An Islamic extremist who purposefully raced a truck along a busy New York City bike route in 2017, killing eight people and injuring others, will not be put to execution due to a jury split. According to the ruling, Sayfullo Saipov, a 35-year-old Uzbek national who resided in New Jersey, will receive an automatic sentence of life in prison without the chance of parole for the attack in October 2017.
On Monday, the jury informed the judge that they were unable to come to the unanimous decision needed to sentence the defendant to execution.
The first execution in New York in 60 years would have occurred if the death penalty had been applied.

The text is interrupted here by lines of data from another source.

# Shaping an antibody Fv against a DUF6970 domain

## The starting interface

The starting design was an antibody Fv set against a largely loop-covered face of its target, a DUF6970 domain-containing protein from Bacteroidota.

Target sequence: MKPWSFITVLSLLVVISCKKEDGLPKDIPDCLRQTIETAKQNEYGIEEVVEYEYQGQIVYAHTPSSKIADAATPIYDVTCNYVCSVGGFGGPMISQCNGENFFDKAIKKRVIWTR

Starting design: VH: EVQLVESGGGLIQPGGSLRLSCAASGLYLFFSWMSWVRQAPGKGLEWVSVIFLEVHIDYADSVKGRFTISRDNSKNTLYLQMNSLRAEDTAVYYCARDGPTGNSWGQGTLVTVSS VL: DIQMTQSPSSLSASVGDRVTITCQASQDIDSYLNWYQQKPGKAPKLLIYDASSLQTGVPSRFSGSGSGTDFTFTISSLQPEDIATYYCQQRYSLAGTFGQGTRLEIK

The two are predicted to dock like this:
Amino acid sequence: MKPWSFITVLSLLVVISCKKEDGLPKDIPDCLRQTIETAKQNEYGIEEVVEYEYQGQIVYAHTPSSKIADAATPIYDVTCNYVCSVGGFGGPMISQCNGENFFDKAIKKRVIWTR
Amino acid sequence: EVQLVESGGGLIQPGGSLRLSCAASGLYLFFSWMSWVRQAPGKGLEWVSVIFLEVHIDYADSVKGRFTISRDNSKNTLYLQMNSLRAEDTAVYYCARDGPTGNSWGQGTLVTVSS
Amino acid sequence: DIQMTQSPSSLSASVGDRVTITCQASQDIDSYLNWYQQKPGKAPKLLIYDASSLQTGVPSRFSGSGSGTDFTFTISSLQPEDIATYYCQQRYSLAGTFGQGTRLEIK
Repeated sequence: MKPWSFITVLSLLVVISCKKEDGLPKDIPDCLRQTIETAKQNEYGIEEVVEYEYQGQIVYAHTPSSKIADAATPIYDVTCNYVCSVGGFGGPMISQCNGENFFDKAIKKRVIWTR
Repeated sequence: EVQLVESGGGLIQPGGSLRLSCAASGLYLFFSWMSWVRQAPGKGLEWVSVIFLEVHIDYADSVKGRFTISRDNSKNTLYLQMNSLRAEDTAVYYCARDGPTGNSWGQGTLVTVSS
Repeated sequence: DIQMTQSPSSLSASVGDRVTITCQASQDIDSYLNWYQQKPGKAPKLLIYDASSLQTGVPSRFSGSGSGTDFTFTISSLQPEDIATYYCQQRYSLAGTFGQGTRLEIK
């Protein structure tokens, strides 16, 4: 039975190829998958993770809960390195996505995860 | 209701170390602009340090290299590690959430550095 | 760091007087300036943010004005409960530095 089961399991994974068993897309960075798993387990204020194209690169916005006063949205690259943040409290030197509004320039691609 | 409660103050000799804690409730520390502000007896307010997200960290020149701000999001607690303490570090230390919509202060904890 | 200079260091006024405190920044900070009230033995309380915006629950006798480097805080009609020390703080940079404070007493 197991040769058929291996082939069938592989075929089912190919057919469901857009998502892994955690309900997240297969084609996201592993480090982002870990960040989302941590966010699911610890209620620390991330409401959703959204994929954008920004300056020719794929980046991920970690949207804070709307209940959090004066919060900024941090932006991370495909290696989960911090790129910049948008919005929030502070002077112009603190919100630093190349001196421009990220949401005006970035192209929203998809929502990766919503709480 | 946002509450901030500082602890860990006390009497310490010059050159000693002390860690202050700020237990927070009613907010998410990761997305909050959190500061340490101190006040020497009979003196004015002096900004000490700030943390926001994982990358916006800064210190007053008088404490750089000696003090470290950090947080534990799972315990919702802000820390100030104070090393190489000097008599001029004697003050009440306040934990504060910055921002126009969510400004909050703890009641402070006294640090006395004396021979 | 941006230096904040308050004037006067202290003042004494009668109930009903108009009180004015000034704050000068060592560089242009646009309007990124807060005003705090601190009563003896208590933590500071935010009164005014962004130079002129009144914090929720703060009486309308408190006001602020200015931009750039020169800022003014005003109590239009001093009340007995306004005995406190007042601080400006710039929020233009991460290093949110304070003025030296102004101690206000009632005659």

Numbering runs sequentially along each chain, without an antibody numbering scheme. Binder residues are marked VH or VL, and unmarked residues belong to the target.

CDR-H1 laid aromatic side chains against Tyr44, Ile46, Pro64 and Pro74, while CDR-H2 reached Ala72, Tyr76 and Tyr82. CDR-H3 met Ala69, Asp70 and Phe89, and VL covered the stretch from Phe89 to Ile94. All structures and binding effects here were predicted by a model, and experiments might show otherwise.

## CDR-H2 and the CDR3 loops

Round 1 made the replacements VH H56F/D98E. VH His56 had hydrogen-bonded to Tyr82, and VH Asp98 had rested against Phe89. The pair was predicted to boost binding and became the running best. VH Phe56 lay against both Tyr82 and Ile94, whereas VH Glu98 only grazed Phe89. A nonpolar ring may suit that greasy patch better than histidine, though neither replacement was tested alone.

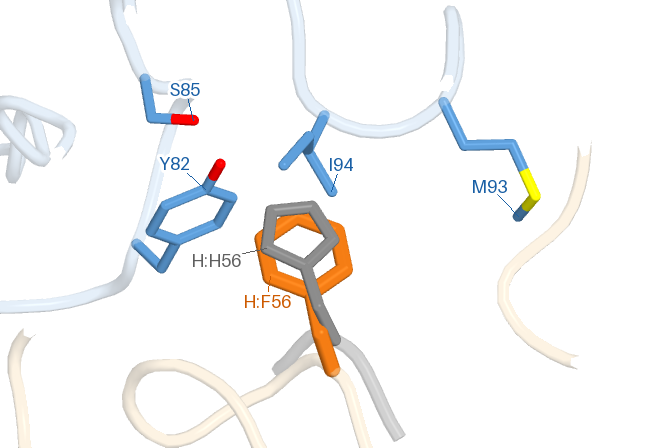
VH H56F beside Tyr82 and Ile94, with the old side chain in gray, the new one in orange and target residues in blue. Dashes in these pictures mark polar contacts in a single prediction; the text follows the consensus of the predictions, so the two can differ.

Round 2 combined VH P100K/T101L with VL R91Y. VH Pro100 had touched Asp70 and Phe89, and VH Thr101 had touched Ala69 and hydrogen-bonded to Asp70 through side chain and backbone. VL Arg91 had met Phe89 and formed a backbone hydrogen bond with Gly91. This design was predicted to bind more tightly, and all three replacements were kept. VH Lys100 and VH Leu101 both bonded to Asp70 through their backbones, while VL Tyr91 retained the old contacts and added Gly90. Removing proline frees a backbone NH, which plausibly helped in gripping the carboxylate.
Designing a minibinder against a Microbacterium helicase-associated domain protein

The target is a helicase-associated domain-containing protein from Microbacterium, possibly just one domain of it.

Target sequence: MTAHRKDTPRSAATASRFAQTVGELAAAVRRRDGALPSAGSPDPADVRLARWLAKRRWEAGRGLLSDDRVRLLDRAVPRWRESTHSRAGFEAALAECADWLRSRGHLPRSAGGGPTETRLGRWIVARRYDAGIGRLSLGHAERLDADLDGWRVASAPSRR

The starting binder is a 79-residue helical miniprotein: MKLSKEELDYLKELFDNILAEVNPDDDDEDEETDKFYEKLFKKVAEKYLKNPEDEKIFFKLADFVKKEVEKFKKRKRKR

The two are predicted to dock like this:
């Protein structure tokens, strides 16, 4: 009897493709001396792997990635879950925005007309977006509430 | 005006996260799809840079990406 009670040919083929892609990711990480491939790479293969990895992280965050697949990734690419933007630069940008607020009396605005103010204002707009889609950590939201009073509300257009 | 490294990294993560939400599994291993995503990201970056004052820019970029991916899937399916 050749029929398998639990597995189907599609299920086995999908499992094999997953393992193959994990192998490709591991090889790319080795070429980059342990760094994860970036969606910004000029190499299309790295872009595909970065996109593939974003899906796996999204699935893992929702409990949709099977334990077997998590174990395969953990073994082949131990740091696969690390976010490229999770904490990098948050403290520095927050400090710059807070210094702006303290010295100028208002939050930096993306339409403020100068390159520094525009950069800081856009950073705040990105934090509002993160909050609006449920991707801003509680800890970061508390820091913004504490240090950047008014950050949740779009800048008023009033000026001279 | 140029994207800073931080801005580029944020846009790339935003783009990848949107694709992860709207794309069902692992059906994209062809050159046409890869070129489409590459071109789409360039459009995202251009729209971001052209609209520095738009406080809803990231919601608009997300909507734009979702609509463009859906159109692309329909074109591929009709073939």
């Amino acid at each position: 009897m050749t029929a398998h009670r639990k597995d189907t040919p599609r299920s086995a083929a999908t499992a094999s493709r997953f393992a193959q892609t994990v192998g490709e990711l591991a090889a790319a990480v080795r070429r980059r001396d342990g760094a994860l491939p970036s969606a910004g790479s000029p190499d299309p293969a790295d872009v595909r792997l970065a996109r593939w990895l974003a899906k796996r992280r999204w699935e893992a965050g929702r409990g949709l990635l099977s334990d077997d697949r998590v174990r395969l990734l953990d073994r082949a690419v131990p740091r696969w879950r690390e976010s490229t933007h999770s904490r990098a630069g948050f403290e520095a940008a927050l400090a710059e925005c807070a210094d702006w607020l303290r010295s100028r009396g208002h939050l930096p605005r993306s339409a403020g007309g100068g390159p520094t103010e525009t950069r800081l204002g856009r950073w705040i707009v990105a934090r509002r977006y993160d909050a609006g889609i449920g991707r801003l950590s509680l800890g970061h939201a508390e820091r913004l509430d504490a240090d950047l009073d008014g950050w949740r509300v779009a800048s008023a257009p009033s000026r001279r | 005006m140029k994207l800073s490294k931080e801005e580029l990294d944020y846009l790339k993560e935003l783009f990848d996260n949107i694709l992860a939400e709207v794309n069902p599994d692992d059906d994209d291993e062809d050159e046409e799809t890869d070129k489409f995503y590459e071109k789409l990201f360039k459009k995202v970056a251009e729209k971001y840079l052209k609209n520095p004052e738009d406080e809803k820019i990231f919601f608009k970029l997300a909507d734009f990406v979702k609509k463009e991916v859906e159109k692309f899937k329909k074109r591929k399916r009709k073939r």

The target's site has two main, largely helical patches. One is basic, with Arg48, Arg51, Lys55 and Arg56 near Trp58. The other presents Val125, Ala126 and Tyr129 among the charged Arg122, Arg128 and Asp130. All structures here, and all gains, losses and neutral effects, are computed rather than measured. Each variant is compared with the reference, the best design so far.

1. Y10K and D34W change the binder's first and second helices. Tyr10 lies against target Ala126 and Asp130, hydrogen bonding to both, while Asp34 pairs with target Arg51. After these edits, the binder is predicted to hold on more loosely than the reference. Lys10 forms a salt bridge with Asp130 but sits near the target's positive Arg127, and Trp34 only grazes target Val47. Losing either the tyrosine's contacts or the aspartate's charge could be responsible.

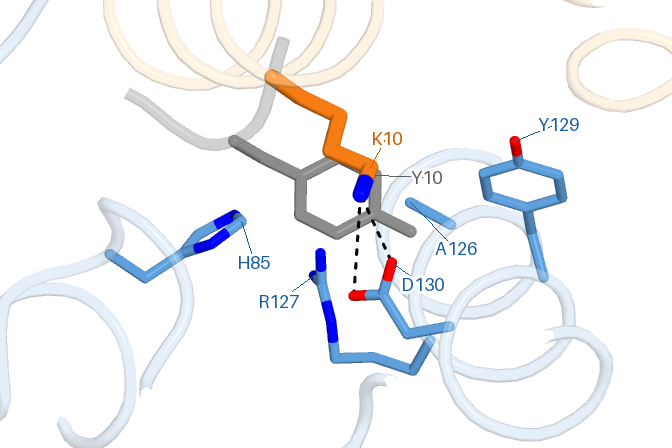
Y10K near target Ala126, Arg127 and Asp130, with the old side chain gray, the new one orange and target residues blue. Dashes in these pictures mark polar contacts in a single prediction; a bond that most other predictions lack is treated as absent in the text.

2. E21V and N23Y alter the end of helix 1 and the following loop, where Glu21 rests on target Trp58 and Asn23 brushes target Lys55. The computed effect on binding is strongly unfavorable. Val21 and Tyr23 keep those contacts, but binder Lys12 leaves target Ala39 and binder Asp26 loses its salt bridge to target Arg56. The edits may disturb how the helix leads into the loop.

The sentencing marked the end of a trial that included moving evidence from the attack’s survivors and the loved ones of the five tourists from Argentina, two Americans, and a Belgian lady who died.
The defendant was found guilty by the same jurors in January of charges that included supporting a terrorist group and committing murder in furtherance of racketeering.
To determine whether he should receive the death penalty or spend the rest of his life in a maximum security prison in Florence, Colorado, jurors met again last month for the penalty phase.
Prosecutors argued for the most severe punishment for several days. In their testimony, some of the defendant’s kin expressed their love for him and their desire for him to one day comprehend the wrongness of what he had done.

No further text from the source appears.